There was nothing to see. A thick fog had settled, and apart from the faintest glow of fire falling through the grey, it was featureless. “Christ,” Stephen said, not seeing Calum wince at the choice of words. “When did that roll in?”

All three of them stepped back when they heard the bellow from below. “Ambroooooose! Come out, come out, my friend. I've fooouuund yooouuu!”

Heat bled from Calum, and his breathing grew shallow as he recalled what Ambrose had told him about the confrontation with Leviathan. “Shit,” he whispered. “Shit, we're in the wrong place.”

A shadow passed in front of the window, momentarily blocking out what little light seeped in. Whether it was something flying past, or something immense walking on the ground, Calum did not want to know.

“We're safe here, right? They won't come inside?” Mary was whispering too. It felt very important not to draw attention to themselves. Calum took her hand and pulled her into a crouch, below the line of the window. Stephen resisted for a moment, clearly debating whether a show of strength was the way forward, and then hunkered down beside them.

“We're not safe,” Calum told them, steadying his voice, “and we're about twenty feet from the worst place on earth that we could possibly be. We have to run.”

“But…”
 

Calum cut the bigger man off before he could get further. “We run. Now. Otherwise we're going to die.”
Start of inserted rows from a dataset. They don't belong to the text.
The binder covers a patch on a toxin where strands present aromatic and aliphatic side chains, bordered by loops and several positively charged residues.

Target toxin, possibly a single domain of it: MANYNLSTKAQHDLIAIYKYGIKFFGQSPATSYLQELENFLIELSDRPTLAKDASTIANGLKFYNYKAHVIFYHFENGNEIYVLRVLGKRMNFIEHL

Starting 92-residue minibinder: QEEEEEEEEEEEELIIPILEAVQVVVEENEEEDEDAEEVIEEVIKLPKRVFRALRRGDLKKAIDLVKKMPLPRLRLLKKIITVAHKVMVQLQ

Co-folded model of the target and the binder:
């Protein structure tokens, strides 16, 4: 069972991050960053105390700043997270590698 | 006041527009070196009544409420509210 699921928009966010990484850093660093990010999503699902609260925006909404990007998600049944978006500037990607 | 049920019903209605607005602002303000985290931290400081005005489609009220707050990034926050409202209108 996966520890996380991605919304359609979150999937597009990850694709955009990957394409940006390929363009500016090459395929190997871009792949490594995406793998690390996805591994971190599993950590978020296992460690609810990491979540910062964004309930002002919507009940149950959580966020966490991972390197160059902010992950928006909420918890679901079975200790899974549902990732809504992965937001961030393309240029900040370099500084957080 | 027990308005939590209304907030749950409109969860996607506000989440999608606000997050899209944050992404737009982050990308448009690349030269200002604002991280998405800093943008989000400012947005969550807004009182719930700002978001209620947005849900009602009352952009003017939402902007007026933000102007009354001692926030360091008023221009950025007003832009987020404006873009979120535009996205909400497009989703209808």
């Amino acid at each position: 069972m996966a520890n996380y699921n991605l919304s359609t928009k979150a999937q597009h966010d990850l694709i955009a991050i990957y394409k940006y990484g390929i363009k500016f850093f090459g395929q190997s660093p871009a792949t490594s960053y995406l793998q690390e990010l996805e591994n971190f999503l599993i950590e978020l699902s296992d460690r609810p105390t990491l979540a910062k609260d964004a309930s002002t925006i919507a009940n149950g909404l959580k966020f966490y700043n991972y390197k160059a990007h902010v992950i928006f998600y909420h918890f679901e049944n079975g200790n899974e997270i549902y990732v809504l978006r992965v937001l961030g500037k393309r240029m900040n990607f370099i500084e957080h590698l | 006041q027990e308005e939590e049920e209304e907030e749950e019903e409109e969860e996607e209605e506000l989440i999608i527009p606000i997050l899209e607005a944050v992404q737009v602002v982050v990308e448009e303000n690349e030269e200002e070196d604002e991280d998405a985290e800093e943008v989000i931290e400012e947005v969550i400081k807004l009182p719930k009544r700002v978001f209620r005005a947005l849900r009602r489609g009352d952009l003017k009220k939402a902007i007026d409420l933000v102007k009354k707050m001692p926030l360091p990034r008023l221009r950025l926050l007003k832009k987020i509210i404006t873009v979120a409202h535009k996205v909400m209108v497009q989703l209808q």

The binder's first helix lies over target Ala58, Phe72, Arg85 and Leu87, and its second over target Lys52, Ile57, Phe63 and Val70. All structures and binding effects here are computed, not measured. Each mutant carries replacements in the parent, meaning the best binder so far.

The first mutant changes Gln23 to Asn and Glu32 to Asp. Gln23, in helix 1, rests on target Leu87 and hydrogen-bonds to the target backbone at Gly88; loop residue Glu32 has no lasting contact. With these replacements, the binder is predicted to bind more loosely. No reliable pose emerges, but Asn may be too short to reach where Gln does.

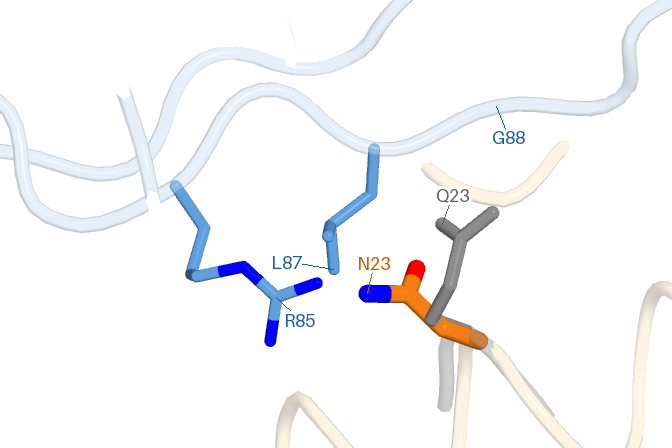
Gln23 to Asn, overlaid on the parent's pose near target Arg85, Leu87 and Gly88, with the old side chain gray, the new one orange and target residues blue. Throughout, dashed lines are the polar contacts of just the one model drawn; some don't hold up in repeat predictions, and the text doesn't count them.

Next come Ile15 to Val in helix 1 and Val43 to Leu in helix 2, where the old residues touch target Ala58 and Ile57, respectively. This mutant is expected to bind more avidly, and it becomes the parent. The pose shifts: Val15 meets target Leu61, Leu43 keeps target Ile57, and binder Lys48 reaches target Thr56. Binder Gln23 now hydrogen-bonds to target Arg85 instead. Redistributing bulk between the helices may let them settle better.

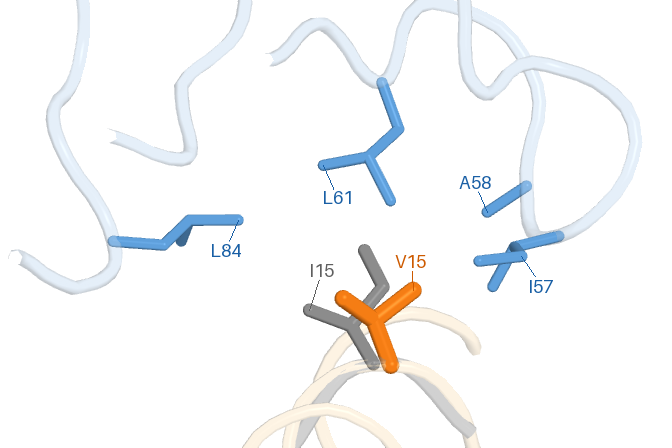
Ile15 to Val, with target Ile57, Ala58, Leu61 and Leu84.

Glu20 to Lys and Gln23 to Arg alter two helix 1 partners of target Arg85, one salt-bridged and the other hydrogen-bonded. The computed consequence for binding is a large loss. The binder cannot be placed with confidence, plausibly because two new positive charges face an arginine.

Ambrose sped through the streets of South Gosforth like an Olympic sprinter, his breathing easy, his mind racing. At the edge of his consciousness, the bright light that was Pandora blazed, drawing him like a moth. She had barely moved since arriving in this time and place, and her inactivity was all that prevented Ambrose from spreading his wings and taking to the air. By foot and train, it had taken him twenty minutes to get from the cafe to this leafy suburb of Newcastle, and now he was close.

Vaulting a small fence, he cut through a children's playground, startling the group of teenagers gathered round a climbing frame to purchase drugs. The only things that distinguished these kids from the cider drinkers he had seen earlier were better clothing, and more expensive habits.

Streetlights were flaring to life across the city, and as Ambrose leaped the wall at the far side of the playground, he found himself lit in amber. The light made little difference to him, as his night vision was superb. Electric bulbs comforted mortals, appearing to throw back the curtain of night and imposing order on the things it concealed, but it was all illusion. Humankind still feared the dark, and what lurked within it. Deep down, they knew the light was no defence, and they were right. Many creatures wished harm upon them, and none of them minded much whether the lights were on or off. Two years from now, the dead would pull the beating hearts from the living, undeterred by these same glowing bulbs.

For Ambrose, the night served one purpose alone. Heaven stood outside the time stream, on the far side of Limbo. While the search for Ambrose was concentrated on Glasgow in the future, too many mortals seeing him do impossible things might draw attention to this time zone, and he couldn't afford that. With the darkness masking the full extent of his actions, he could push things further.

He was already running as fast as it was possible for a man with his body weight to go. Then he went faster still.